Action item.
Establish how many lines in the records below include the word "effects"; respond with that number only.

Dataset records:
-----

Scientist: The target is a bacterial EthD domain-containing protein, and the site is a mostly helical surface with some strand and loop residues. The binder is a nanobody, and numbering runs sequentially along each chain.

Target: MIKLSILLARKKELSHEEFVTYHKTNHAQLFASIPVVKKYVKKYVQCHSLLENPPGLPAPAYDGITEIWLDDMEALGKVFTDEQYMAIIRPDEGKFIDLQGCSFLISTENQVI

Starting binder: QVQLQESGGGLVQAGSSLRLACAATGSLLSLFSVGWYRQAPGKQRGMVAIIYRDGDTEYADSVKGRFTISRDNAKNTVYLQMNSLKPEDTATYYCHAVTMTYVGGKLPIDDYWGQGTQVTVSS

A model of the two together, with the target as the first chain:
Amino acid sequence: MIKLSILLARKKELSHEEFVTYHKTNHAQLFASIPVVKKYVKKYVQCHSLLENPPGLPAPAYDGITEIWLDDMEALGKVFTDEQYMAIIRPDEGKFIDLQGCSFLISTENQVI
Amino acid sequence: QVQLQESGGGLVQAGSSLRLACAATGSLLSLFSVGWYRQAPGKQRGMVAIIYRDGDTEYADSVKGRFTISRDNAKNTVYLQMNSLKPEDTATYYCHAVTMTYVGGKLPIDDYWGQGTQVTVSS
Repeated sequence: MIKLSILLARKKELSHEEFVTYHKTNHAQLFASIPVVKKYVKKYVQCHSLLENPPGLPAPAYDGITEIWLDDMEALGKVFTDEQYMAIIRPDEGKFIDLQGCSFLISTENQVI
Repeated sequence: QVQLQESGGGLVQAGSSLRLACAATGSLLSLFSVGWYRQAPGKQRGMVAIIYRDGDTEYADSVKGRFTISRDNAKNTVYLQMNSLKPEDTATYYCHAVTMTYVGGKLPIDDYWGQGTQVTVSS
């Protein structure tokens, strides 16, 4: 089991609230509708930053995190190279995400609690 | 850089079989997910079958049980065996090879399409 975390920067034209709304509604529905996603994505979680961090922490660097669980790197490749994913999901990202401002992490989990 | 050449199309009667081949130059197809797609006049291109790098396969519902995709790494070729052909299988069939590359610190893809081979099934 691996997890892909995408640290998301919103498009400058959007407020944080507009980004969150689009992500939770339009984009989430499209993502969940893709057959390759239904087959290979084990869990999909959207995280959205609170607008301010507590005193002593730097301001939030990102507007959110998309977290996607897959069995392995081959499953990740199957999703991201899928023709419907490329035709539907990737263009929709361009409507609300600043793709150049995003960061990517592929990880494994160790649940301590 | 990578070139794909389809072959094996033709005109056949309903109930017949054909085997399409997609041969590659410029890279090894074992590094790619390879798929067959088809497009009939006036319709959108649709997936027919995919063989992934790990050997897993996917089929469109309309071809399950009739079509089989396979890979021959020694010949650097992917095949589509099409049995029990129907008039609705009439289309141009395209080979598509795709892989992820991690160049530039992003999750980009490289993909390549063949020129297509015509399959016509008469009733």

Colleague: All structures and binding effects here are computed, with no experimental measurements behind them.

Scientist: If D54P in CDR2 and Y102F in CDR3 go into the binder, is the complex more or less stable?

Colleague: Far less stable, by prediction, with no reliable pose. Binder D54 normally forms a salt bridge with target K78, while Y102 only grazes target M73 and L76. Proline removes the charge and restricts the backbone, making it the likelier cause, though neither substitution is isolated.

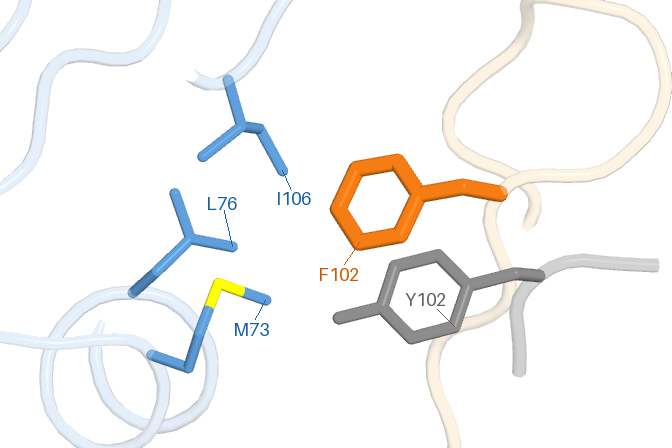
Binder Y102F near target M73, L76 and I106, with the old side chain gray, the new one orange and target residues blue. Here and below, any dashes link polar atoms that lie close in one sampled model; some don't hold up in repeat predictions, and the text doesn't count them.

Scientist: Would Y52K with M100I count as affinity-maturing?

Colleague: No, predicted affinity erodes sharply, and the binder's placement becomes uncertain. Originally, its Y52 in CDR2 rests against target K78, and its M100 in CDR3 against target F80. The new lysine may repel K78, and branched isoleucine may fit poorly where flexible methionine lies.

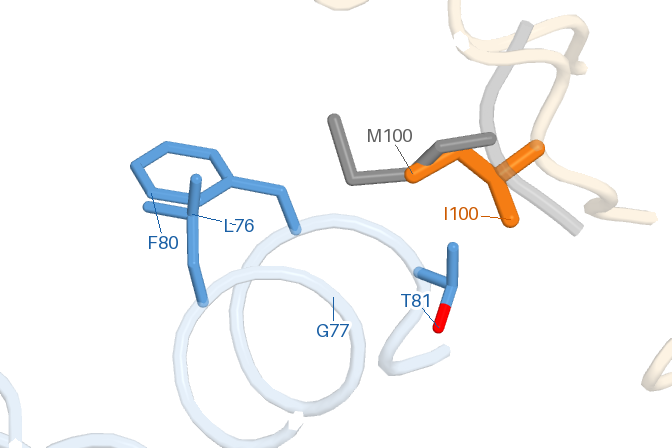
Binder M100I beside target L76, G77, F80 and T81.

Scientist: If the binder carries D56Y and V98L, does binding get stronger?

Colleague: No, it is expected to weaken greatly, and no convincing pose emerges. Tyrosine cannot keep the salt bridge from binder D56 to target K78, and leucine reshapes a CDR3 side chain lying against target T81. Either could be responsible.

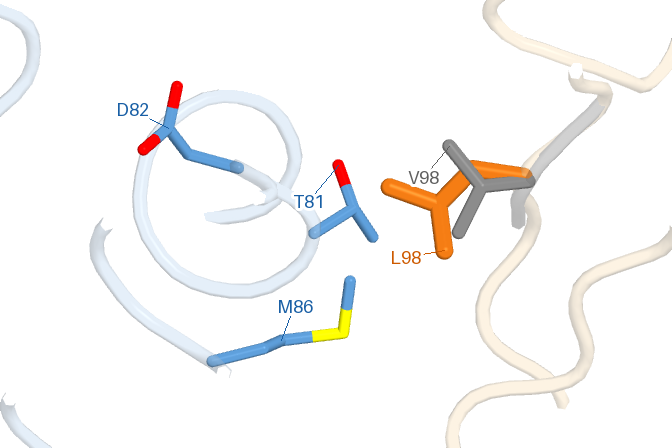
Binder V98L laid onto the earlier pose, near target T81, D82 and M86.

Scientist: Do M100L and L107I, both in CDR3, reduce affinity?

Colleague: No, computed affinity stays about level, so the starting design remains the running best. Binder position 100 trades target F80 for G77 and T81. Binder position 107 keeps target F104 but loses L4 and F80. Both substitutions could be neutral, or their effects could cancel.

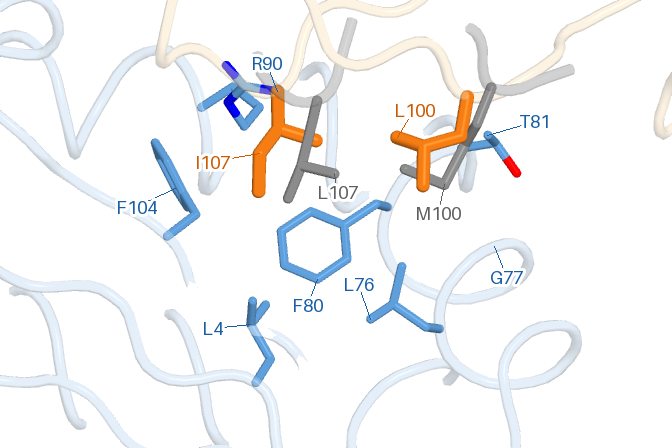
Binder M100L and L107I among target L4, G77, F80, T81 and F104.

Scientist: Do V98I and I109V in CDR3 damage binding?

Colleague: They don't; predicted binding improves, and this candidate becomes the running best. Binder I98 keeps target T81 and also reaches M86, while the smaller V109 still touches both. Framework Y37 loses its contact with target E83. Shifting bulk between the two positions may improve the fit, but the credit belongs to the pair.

-----

Exercise solution.
2